When the tar baby didn't respond after the rabbit's repeated attempts to have a conversation with him, the rabbit decides that this person is stuck up and disrespectful by ignoring him. So Brer Rabbit threatens to hit the tar baby if he doesn't at least acknowledge him. Well, his hand gets stuck in the tar. He yells at the tar baby to let go, threatening to hit him with his other hand it he doesn't let go. After hitting him with his other hand, then kicking him with his right, then left foot, then hitting him with his head, Brer Rabbit is completely stuck in the tar. There is no way for him to get out of this fix.

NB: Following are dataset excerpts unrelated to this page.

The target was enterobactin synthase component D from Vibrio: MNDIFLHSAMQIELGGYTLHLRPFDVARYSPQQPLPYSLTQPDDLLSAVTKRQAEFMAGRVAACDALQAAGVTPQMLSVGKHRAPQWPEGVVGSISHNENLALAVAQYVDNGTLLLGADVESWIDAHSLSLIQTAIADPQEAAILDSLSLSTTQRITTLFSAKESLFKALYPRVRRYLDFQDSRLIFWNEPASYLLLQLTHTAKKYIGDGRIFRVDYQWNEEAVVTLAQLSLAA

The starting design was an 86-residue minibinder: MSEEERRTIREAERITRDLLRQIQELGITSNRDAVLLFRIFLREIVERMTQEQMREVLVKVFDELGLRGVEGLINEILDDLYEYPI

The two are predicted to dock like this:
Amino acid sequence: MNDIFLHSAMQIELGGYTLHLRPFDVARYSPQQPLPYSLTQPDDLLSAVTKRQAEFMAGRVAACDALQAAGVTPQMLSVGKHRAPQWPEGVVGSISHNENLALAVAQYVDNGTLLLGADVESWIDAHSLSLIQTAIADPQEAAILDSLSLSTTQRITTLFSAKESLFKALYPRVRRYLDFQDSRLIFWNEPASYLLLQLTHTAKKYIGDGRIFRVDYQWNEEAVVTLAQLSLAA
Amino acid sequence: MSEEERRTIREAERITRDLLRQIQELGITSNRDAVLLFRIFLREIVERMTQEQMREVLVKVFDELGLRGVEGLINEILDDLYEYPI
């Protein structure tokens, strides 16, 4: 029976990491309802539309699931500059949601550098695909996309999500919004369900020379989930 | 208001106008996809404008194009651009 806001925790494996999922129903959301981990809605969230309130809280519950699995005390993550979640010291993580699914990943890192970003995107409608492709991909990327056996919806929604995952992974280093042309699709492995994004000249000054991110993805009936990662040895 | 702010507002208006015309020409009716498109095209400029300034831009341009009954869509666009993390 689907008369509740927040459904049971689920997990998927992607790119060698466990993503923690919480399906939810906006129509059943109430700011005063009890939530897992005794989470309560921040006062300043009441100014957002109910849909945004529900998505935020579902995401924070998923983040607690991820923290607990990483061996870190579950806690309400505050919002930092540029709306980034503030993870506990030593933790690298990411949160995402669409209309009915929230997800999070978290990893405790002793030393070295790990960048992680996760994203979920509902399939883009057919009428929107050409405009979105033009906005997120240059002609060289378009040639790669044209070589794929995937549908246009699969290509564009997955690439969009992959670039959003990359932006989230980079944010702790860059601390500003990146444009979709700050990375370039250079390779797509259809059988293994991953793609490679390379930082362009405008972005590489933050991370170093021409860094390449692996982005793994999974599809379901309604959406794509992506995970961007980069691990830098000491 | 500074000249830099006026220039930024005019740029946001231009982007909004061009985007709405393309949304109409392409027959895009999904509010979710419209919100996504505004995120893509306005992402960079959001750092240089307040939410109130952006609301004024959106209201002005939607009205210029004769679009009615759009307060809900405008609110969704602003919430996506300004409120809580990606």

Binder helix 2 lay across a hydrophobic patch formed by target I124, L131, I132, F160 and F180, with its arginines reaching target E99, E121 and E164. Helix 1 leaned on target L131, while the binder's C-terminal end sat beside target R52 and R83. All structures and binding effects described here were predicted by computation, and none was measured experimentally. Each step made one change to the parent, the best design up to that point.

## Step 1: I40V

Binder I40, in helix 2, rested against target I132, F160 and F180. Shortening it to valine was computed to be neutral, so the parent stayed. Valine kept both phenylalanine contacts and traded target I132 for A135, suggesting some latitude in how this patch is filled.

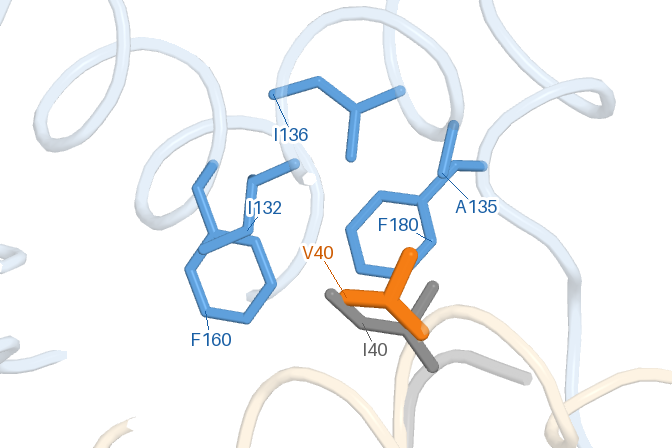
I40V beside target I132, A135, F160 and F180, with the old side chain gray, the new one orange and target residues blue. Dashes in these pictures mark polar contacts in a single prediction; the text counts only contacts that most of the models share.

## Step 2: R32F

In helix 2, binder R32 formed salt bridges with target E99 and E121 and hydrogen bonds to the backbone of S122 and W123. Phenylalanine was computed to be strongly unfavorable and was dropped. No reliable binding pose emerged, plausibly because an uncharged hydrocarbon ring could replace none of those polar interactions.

That is one of Paul's points concerning sin in the book of Romans. This is the human predicament. We do not have the strength or the ability to free ourselves from sin. Once you sin, you cannot "unsin." According to God's law, you have broken the law and are guilty. It is like flypaper. Once it has us, we are stuck. The only way to be free is for someone to free us.

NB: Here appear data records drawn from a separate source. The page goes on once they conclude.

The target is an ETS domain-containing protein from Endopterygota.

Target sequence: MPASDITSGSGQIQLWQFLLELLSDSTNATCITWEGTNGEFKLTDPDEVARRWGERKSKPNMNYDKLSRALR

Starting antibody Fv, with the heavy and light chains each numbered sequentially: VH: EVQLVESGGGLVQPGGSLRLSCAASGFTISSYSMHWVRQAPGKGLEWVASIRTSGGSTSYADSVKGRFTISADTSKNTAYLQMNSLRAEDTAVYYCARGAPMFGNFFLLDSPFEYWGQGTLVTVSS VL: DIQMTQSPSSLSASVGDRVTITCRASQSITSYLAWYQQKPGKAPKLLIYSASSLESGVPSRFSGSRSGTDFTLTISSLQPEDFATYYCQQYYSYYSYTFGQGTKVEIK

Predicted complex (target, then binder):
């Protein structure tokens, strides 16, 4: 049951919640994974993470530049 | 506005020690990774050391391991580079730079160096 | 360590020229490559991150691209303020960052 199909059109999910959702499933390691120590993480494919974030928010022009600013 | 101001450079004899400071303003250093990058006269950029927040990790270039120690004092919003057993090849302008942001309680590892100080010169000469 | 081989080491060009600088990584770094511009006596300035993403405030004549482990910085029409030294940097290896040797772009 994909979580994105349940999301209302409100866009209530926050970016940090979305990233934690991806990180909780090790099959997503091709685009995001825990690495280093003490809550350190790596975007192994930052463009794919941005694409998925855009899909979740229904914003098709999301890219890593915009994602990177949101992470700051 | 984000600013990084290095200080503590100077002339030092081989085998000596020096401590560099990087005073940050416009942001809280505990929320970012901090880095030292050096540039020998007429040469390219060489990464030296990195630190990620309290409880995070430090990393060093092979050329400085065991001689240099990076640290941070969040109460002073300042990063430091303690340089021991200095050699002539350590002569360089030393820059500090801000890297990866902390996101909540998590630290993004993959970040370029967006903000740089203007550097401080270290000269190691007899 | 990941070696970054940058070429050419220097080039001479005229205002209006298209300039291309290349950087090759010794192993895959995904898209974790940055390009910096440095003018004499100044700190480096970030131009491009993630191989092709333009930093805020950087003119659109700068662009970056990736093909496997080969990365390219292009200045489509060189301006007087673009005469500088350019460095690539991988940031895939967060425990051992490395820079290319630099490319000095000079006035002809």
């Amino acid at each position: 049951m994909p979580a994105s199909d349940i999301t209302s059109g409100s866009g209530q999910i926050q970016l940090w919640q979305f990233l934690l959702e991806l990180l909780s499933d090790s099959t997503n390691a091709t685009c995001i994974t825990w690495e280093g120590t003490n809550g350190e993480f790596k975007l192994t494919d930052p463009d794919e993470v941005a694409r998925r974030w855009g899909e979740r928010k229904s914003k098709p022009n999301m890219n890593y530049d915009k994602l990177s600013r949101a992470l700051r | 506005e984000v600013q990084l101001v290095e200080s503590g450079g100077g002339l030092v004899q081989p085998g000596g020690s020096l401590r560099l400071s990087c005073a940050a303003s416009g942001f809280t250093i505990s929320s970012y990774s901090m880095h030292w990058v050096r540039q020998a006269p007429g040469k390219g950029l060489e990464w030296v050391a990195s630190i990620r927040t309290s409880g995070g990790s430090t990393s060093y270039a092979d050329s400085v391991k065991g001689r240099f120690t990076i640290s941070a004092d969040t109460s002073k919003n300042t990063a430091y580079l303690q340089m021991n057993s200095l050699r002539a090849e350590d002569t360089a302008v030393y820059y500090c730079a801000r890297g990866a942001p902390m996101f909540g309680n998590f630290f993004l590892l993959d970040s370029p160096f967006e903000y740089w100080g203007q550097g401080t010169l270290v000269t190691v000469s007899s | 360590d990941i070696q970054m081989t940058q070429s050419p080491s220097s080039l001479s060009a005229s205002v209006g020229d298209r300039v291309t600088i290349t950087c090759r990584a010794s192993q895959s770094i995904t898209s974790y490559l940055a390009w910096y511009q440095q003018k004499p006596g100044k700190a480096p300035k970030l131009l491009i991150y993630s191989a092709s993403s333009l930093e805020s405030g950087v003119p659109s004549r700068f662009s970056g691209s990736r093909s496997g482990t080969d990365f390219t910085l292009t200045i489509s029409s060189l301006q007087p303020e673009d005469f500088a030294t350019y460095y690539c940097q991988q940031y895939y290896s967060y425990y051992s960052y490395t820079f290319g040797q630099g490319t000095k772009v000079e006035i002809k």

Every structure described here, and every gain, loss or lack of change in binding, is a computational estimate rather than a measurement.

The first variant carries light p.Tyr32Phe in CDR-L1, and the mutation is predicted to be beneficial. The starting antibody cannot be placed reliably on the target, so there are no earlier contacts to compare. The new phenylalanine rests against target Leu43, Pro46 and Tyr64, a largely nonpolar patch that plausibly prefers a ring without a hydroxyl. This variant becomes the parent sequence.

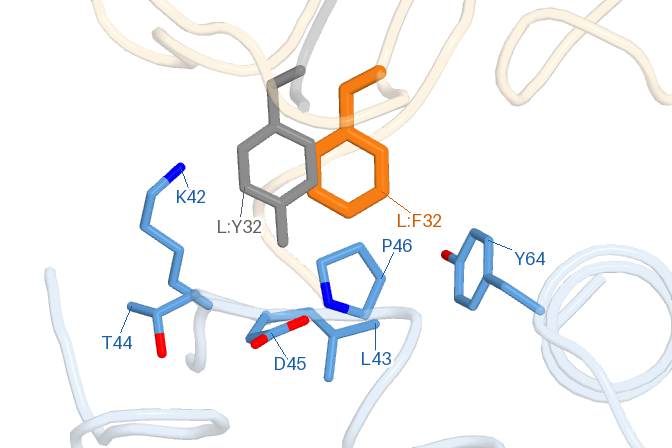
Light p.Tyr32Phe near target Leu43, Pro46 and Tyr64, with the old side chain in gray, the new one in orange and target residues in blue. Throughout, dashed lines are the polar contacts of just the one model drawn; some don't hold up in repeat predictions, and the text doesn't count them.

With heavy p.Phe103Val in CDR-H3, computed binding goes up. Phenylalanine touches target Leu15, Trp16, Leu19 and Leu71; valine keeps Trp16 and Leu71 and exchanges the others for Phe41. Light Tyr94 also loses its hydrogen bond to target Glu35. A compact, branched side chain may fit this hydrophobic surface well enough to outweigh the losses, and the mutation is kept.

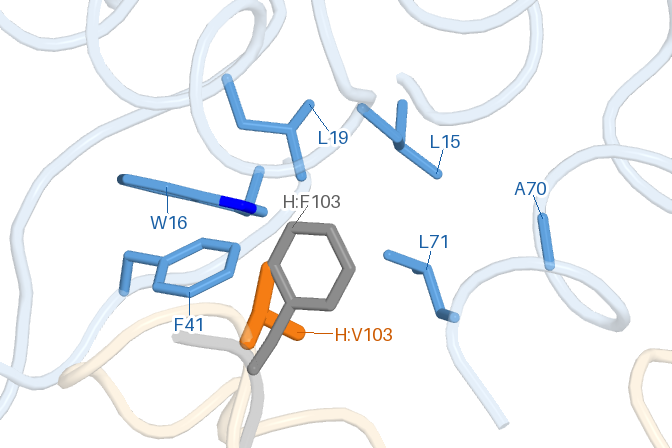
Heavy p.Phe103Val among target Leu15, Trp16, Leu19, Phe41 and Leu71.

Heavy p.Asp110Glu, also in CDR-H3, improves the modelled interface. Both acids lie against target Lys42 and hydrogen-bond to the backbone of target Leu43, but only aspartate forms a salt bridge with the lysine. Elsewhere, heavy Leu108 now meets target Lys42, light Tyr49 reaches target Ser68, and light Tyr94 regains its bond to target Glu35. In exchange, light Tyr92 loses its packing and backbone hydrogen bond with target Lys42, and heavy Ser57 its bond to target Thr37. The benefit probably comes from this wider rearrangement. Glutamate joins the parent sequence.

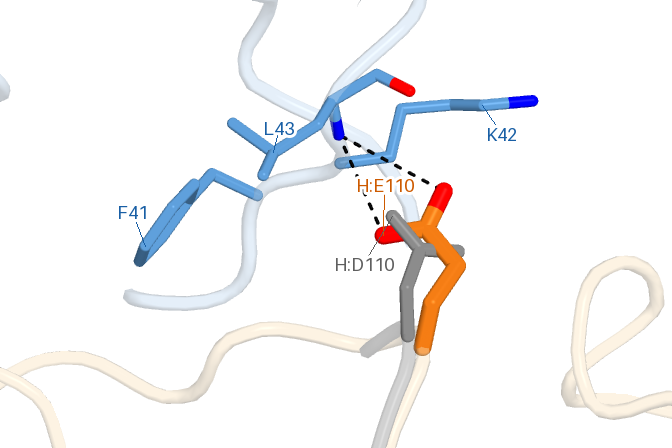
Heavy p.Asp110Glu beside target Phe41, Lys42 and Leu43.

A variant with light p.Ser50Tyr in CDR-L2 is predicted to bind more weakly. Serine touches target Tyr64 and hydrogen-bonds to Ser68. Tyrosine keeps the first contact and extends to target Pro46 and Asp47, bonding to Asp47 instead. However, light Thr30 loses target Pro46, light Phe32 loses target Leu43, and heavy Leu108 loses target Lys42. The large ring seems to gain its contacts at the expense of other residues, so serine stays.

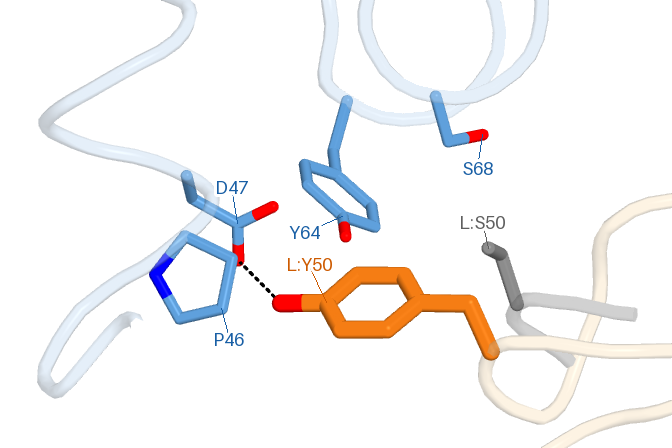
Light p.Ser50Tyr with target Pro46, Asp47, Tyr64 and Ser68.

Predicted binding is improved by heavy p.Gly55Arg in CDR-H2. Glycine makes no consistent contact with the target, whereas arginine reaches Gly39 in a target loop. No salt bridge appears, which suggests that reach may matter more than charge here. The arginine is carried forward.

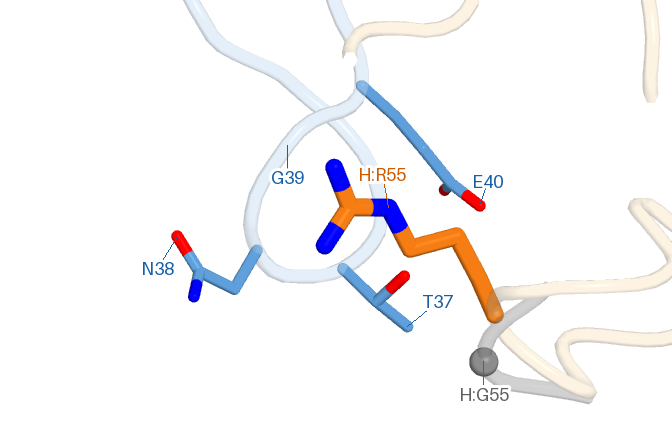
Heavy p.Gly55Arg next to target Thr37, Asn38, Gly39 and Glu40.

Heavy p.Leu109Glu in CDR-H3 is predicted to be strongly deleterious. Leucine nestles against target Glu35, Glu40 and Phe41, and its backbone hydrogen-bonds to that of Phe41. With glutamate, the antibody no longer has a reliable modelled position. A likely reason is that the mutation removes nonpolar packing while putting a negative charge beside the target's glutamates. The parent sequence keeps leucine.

The only one who can free us is the very one who died for our sin, Jesus Christ. He defeated sin at the cross, and defeated death at the grave. This is significant because death came as a result of sin (Rom 5:12). Sin's power derives from the law which specifically identifies what sin is (Rom 7:5-8). When we break the law, we sin. At that point, we are stuck. We cannot rewind the clock and "unsin." So the ultimate result is death (Rom 7:9).

Jesus defeated the law of sin and death at the cross and the empty tomb (Rom 8:1-2). He pulled us out of the tar and freed us from the clutches of sin. When does this freedom come about? The power of the freedom comes from the cross and tomb. As to when this freedom comes about in our own lives, it happens when we "die with Him." After describing baptism as dying, being buried with him and raised with him, the text says,

"...knowing this, that our old self was crucified with him, in order that the body of sin might be done away with, so that we should no longer be slaves to sin; for he who has died is freed from sin. Now if we died with Christ, we also believe that we shall live with him, knowing that Christ, having been raised from the dead, is never to die again; death no longer is master over him" (Rom 6:6-9).

When this happens, our sin is done away with, and therefore death no longer has any power over us. We are free from sin and death. Through the death, burial and resurrection, Christ took care of our sin problem and our grave problem.